Task statement: Go through the entries below and return every line that contains "containing".
^^^^
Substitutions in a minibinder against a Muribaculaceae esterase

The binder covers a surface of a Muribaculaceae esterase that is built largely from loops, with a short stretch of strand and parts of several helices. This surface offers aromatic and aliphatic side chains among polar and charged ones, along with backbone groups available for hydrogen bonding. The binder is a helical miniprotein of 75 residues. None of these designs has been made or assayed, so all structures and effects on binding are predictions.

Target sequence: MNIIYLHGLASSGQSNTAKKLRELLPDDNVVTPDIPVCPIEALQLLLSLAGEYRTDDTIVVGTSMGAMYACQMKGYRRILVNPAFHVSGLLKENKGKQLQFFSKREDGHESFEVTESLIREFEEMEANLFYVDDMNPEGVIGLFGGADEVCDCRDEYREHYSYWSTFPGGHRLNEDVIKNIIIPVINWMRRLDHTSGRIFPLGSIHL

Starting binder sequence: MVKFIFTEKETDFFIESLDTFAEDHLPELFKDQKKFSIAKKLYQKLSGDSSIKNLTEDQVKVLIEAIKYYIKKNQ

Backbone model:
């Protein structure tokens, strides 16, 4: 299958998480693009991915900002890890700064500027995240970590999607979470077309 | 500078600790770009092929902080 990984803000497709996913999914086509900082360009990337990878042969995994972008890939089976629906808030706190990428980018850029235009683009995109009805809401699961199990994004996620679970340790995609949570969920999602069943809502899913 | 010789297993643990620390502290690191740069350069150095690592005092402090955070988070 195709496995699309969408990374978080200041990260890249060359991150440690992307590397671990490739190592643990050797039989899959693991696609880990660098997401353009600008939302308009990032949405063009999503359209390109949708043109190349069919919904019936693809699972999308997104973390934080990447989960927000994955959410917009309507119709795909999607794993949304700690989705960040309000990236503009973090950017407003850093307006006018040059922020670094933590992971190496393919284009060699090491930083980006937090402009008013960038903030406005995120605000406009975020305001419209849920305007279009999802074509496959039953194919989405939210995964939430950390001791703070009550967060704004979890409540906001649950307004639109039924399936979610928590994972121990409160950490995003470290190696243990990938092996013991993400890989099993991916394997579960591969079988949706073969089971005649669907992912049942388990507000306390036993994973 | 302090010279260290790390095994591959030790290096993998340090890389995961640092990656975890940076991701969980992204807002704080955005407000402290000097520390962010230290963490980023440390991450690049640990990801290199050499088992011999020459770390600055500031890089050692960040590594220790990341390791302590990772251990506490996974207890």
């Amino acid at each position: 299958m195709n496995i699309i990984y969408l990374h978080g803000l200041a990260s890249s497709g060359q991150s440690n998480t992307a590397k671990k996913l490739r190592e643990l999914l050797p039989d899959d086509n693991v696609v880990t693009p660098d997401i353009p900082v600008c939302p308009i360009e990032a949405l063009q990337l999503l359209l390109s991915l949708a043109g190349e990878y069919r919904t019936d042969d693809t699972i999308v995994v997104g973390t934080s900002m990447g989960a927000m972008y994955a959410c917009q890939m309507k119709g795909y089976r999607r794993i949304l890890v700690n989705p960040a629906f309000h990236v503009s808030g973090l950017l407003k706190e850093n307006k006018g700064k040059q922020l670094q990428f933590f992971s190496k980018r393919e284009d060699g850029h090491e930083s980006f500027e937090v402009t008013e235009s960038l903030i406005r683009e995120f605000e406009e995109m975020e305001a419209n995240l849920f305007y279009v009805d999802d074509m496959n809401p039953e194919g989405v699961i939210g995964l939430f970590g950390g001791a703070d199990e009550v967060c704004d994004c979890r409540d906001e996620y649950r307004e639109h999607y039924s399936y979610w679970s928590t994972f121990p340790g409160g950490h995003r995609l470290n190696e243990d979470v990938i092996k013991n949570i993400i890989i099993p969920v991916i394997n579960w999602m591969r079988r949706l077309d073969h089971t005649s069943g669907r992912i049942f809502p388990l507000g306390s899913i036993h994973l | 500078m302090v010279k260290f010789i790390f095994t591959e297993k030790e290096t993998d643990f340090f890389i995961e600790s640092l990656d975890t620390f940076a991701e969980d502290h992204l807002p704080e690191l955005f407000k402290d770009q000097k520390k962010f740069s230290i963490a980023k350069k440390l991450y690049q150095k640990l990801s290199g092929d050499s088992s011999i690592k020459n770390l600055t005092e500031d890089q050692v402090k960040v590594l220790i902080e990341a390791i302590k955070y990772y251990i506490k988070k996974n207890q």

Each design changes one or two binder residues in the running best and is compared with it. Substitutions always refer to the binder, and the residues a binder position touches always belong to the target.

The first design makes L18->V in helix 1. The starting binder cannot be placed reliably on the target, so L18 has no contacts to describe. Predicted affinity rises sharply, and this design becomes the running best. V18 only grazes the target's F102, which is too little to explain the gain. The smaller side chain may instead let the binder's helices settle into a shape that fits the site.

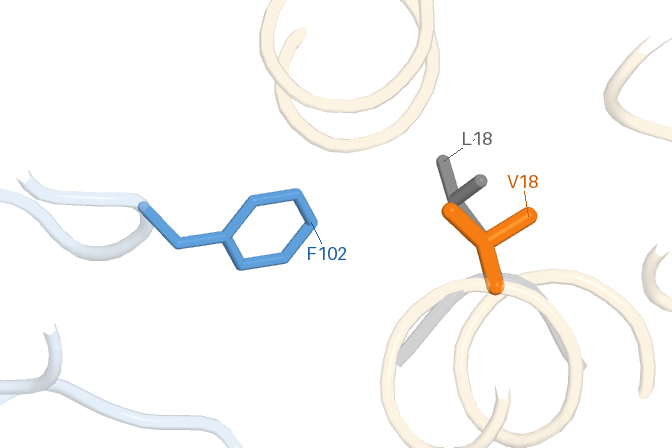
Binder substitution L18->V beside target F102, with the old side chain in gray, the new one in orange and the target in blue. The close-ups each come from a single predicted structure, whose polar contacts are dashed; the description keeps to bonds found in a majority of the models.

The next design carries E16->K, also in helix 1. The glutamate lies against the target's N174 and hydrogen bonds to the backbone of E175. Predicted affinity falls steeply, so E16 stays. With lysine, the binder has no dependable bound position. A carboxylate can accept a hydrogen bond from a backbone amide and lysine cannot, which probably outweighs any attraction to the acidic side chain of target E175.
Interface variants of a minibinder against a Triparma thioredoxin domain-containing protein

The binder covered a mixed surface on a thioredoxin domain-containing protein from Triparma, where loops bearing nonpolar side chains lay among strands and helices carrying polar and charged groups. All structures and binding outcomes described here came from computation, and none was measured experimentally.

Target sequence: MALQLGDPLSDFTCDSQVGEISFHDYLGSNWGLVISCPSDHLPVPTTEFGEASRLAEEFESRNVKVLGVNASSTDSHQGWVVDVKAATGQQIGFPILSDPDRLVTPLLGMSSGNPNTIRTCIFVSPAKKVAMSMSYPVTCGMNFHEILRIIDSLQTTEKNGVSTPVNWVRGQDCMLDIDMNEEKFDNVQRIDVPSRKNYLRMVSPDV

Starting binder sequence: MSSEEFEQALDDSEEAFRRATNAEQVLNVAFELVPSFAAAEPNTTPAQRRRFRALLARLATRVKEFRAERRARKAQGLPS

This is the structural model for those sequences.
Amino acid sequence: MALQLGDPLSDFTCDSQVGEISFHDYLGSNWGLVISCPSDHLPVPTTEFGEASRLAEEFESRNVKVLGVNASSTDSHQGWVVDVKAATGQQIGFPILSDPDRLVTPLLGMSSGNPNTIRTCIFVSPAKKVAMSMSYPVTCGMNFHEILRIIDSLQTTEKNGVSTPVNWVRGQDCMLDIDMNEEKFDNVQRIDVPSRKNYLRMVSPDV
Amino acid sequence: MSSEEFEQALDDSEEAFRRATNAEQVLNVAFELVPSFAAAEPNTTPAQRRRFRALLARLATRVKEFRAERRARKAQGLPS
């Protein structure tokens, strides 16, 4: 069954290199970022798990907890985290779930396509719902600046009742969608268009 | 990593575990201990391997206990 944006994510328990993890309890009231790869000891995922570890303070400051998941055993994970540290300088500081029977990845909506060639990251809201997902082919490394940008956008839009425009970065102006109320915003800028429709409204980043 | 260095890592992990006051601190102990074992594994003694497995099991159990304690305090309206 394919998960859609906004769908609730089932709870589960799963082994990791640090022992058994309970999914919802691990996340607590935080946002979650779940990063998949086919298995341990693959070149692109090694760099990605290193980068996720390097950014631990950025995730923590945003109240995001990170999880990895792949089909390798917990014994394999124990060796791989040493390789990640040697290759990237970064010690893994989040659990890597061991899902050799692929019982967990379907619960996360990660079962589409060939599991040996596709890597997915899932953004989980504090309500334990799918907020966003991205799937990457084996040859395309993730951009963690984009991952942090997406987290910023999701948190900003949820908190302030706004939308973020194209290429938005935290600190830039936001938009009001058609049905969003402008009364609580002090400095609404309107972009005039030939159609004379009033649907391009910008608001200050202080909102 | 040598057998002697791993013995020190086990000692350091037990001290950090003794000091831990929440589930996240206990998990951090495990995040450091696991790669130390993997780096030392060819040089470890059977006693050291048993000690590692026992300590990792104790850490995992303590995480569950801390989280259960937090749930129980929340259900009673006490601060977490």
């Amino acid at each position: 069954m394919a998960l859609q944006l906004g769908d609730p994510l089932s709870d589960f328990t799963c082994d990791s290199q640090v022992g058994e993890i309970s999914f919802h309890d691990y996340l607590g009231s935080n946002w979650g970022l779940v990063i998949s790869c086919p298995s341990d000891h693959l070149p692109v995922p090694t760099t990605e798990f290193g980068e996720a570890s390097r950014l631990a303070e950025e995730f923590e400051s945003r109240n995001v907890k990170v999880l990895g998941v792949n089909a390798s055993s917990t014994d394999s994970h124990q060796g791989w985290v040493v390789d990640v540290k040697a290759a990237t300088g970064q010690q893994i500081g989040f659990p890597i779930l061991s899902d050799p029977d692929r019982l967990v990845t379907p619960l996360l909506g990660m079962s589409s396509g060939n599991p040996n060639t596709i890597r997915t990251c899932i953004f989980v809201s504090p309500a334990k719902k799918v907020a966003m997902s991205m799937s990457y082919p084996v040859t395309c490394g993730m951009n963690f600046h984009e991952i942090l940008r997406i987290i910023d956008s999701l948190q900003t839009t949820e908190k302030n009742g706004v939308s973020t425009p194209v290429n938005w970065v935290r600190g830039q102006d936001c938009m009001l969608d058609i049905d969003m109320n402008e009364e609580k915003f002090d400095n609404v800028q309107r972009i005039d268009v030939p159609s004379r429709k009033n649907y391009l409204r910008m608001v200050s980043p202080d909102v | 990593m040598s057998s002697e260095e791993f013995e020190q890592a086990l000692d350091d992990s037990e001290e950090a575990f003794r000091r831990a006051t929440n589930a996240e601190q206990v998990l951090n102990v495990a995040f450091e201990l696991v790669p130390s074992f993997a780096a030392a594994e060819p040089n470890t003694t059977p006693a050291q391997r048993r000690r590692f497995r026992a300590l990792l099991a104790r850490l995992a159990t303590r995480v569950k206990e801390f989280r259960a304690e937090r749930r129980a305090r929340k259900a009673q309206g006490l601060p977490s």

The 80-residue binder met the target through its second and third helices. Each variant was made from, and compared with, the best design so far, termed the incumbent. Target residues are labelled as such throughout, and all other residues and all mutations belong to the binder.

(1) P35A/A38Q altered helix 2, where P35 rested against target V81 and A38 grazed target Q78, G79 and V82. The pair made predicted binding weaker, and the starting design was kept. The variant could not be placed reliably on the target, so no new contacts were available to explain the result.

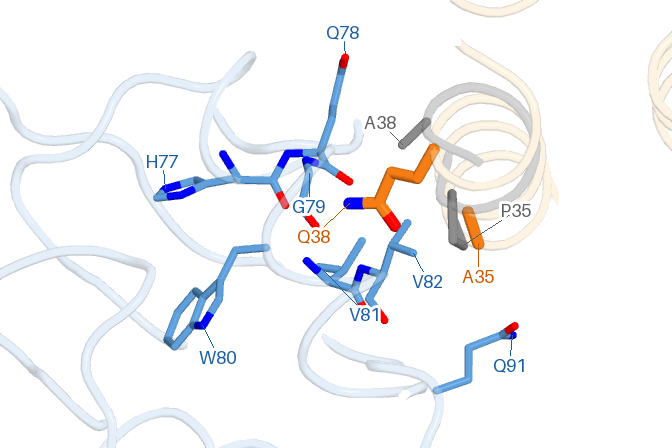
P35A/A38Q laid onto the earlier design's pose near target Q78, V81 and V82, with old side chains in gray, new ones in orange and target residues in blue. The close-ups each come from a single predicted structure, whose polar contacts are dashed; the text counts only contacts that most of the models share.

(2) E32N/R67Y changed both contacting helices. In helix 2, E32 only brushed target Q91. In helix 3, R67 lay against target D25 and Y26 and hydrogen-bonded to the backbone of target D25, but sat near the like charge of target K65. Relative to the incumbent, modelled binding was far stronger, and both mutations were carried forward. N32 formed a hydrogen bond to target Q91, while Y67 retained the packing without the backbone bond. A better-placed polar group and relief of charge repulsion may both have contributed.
^^^^
Response to the exercise:
Interface variants of a minibinder against a Triparma thioredoxin domain-containing protein
The binder covered a mixed surface on a thioredoxin domain-containing protein from Triparma, where loops bearing nonpolar side chains lay among strands and helices carrying polar and charged groups. All structures and binding outcomes described here came from computation, and none was measured experimentally.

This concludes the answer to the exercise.